About this task: Among the entries, which lines carry the string "text"? Copy each of them.

Source records:
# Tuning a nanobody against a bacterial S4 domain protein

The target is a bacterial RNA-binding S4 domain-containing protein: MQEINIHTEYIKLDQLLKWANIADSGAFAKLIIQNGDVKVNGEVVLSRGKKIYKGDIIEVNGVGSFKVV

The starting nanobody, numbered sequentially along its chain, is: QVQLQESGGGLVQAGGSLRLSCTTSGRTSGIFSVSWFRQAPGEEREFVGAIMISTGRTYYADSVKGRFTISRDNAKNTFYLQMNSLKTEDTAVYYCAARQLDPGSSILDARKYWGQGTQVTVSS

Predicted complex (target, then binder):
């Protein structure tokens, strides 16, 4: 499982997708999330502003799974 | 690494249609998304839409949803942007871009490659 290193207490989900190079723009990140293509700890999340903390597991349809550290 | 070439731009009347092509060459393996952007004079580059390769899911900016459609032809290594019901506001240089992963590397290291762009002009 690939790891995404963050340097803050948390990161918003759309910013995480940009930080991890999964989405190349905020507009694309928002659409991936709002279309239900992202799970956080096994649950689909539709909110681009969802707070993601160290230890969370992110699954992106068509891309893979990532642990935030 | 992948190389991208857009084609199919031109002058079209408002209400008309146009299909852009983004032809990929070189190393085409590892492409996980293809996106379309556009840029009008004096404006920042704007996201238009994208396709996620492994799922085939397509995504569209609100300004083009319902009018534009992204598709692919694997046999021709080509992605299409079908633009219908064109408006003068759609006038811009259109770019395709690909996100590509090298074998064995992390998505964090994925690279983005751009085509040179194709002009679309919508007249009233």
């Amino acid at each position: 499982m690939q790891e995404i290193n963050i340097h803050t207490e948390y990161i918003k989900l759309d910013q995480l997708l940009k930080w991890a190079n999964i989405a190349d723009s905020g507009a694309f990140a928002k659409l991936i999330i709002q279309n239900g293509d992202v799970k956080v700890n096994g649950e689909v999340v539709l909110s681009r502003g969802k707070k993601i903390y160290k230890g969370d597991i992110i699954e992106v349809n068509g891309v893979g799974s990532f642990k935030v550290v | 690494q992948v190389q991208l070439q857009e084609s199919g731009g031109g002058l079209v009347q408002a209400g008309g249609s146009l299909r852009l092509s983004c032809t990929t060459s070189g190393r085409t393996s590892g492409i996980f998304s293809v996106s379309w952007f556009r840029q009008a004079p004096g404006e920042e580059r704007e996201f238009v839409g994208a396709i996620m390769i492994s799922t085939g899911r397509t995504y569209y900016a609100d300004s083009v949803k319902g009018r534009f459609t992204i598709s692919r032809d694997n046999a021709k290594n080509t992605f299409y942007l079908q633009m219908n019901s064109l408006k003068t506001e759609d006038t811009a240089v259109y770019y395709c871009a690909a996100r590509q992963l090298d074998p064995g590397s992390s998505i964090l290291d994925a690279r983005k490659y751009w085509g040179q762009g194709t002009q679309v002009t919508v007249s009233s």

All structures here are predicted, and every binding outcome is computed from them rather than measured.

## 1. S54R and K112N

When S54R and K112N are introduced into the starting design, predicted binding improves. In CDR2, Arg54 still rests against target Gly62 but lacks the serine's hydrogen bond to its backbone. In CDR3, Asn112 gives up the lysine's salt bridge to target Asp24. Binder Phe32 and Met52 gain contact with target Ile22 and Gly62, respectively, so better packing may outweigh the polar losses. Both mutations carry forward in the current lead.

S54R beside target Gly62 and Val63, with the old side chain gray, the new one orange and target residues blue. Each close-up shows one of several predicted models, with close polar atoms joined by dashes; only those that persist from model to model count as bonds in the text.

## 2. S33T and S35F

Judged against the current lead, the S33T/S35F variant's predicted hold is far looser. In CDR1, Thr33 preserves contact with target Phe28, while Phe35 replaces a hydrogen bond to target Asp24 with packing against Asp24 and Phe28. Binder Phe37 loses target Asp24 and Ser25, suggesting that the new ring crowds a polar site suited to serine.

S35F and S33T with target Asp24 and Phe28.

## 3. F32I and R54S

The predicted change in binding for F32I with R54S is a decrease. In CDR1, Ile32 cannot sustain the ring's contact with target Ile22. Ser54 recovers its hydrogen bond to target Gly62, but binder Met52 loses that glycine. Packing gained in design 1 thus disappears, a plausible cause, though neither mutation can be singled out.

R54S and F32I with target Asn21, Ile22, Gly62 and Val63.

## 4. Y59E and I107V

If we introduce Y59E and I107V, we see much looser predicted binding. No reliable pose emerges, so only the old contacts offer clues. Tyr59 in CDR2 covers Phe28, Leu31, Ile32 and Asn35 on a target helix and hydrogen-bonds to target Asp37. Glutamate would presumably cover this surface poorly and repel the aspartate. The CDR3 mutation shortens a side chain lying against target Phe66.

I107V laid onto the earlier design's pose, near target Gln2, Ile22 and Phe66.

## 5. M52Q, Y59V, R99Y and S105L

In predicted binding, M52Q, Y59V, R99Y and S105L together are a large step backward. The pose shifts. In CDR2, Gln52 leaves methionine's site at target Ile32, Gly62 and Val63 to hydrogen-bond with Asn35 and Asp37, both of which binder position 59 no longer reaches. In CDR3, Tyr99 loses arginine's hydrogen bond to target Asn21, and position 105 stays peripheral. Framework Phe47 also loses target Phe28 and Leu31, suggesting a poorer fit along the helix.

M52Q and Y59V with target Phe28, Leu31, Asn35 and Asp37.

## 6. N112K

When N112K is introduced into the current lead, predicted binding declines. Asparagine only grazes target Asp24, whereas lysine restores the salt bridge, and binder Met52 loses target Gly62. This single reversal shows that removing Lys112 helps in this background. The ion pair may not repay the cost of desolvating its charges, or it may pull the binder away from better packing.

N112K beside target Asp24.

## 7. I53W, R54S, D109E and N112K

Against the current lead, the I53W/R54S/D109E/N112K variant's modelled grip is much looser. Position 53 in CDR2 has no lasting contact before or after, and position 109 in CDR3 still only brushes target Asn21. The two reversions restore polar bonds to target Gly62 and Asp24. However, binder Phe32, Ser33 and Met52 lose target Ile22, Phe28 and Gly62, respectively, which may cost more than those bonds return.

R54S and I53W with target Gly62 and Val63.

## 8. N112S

...

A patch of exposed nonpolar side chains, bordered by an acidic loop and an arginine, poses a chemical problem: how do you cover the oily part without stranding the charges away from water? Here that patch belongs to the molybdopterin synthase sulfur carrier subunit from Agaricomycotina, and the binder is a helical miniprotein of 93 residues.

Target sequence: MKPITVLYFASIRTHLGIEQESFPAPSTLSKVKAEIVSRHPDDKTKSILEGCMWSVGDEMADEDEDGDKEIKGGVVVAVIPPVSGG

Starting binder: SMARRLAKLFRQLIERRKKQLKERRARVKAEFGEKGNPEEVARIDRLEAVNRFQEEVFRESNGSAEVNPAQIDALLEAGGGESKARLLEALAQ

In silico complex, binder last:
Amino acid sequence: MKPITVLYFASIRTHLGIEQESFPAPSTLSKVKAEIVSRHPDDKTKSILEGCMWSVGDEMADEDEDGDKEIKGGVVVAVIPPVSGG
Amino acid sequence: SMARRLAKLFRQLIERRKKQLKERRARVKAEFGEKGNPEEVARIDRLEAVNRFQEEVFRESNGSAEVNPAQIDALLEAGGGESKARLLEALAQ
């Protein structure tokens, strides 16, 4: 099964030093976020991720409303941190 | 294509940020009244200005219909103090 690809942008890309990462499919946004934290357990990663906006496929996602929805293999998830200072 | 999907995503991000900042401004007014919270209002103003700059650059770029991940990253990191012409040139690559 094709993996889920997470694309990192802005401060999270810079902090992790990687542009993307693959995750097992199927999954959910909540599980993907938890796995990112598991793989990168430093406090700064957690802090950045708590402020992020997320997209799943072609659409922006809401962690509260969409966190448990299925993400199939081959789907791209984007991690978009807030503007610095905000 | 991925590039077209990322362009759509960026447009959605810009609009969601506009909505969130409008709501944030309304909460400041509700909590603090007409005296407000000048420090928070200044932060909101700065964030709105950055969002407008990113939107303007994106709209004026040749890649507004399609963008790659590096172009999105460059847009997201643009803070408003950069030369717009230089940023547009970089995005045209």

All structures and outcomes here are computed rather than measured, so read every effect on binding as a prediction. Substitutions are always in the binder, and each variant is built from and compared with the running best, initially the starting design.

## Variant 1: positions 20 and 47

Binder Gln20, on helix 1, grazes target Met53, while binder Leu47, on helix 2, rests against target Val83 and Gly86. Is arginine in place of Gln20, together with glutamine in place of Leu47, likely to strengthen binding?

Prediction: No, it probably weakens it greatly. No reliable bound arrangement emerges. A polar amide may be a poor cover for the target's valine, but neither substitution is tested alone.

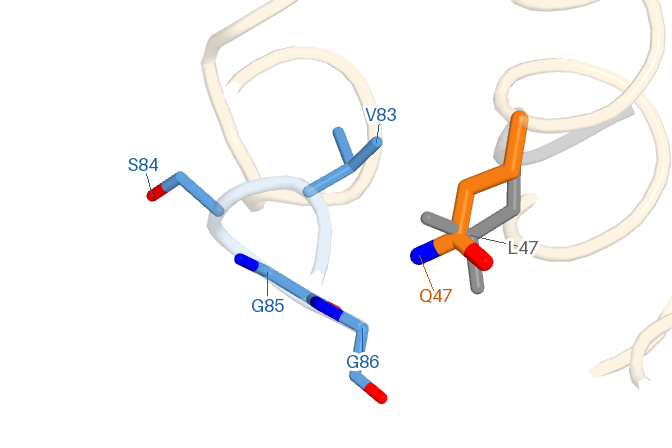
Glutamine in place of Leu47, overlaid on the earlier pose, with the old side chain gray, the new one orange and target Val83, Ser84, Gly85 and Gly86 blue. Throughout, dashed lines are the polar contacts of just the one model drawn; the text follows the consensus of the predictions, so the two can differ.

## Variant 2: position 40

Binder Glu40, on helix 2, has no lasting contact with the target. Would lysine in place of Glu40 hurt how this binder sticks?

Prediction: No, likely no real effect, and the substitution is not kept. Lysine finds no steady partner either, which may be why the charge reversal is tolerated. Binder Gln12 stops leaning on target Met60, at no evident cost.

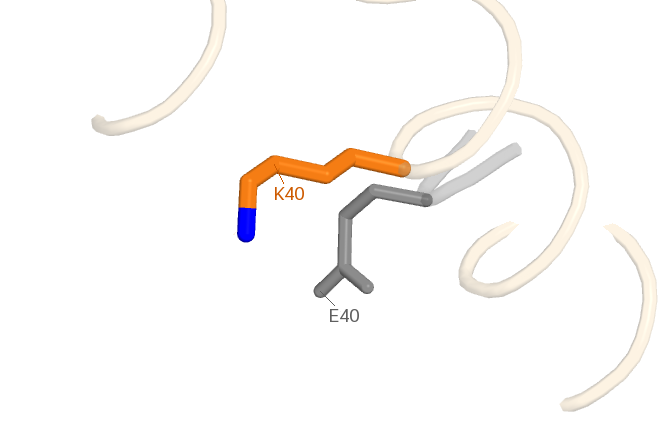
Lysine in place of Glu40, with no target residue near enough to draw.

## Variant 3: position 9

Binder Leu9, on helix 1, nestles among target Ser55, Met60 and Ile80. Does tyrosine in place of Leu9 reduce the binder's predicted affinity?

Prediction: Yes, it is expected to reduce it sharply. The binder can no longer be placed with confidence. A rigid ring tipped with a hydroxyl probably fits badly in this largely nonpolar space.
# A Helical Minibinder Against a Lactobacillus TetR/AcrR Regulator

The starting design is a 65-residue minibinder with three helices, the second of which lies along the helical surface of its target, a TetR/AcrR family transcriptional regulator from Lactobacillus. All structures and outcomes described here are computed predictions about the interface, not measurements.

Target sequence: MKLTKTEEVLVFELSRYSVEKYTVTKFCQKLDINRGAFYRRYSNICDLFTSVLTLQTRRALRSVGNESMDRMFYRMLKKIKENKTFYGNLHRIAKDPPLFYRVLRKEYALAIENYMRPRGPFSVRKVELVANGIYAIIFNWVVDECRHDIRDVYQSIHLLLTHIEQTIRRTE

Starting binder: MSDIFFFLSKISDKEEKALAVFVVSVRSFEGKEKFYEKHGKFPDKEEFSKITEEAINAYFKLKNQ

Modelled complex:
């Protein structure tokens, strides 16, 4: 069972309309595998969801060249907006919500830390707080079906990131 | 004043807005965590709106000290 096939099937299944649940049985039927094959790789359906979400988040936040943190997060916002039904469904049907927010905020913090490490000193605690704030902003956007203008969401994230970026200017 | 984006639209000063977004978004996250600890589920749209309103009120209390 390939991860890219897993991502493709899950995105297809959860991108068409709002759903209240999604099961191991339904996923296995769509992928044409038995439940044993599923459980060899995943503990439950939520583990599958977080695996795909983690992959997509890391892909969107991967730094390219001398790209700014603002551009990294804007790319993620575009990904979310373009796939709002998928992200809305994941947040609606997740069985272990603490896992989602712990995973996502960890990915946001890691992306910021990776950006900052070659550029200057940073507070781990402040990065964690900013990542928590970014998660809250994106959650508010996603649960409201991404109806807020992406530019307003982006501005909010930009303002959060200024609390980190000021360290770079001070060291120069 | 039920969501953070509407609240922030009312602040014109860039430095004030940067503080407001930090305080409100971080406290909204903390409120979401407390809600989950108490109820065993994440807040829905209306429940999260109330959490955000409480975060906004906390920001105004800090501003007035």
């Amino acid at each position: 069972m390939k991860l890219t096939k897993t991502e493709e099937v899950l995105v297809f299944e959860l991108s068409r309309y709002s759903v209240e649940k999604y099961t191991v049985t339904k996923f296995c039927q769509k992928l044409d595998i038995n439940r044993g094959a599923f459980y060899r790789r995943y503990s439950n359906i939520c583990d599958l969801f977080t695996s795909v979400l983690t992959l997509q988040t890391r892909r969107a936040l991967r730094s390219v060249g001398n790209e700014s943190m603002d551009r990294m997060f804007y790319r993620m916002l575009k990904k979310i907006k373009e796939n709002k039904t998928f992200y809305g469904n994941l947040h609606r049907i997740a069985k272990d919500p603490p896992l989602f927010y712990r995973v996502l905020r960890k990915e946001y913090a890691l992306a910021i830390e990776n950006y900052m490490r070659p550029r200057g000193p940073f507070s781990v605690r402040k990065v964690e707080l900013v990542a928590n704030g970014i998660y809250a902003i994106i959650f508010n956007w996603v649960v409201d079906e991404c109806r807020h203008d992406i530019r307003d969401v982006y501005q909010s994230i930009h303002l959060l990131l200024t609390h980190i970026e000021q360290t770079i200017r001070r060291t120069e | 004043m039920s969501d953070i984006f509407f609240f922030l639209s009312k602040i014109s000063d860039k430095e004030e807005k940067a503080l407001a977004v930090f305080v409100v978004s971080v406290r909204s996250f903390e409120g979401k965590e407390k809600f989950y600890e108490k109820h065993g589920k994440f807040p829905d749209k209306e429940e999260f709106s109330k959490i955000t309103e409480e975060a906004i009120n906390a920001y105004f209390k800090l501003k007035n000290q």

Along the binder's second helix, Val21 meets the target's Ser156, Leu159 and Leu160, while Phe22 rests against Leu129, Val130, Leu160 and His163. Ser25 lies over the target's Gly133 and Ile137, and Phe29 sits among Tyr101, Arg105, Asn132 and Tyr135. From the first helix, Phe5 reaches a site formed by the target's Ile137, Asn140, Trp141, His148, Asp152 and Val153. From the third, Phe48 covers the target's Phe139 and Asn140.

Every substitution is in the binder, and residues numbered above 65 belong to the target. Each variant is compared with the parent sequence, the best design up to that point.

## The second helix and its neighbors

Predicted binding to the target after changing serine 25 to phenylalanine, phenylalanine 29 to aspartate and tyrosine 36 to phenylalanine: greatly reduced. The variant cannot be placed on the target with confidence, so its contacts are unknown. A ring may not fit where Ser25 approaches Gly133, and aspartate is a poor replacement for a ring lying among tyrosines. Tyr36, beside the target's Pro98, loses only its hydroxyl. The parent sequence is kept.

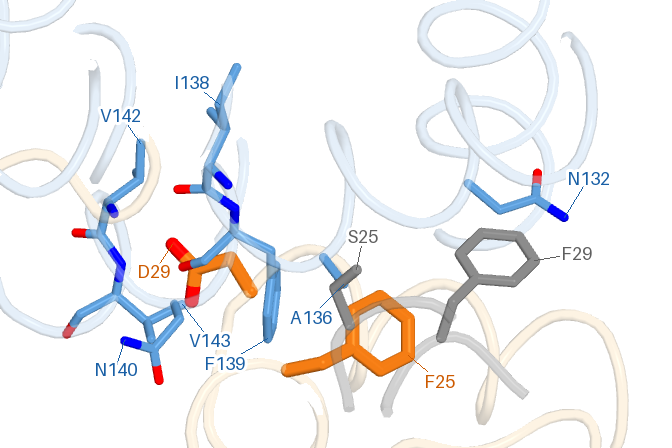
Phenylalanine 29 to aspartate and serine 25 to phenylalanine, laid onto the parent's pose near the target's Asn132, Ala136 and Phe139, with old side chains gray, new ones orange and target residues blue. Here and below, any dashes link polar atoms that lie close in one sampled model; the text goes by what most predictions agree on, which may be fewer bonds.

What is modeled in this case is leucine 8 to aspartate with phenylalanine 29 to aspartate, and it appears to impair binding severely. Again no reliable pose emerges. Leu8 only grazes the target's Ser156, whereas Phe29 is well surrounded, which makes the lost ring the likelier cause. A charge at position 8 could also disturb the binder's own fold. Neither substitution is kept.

Reply:
S54R beside target Gly62 and Val63, with the old side chain gray, the new one orange and target residues blue. Each close-up shows one of several predicted models, with close polar atoms joined by dashes; only those that persist from model to model count as bonds in the text.
Glutamine in place of Leu47, overlaid on the earlier pose, with the old side chain gray, the new one orange and target Val83, Ser84, Gly85 and Gly86 blue. Throughout, dashed lines are the polar contacts of just the one model drawn; the text follows the consensus of the predictions, so the two can differ.
Phenylalanine 29 to aspartate and serine 25 to phenylalanine, laid onto the parent's pose near the target's Asn132, Ala136 and Phe139, with old side chains gray, new ones orange and target residues blue. Here and below, any dashes link polar atoms that lie close in one sampled model; the text goes by what most predictions agree on, which may be fewer bonds.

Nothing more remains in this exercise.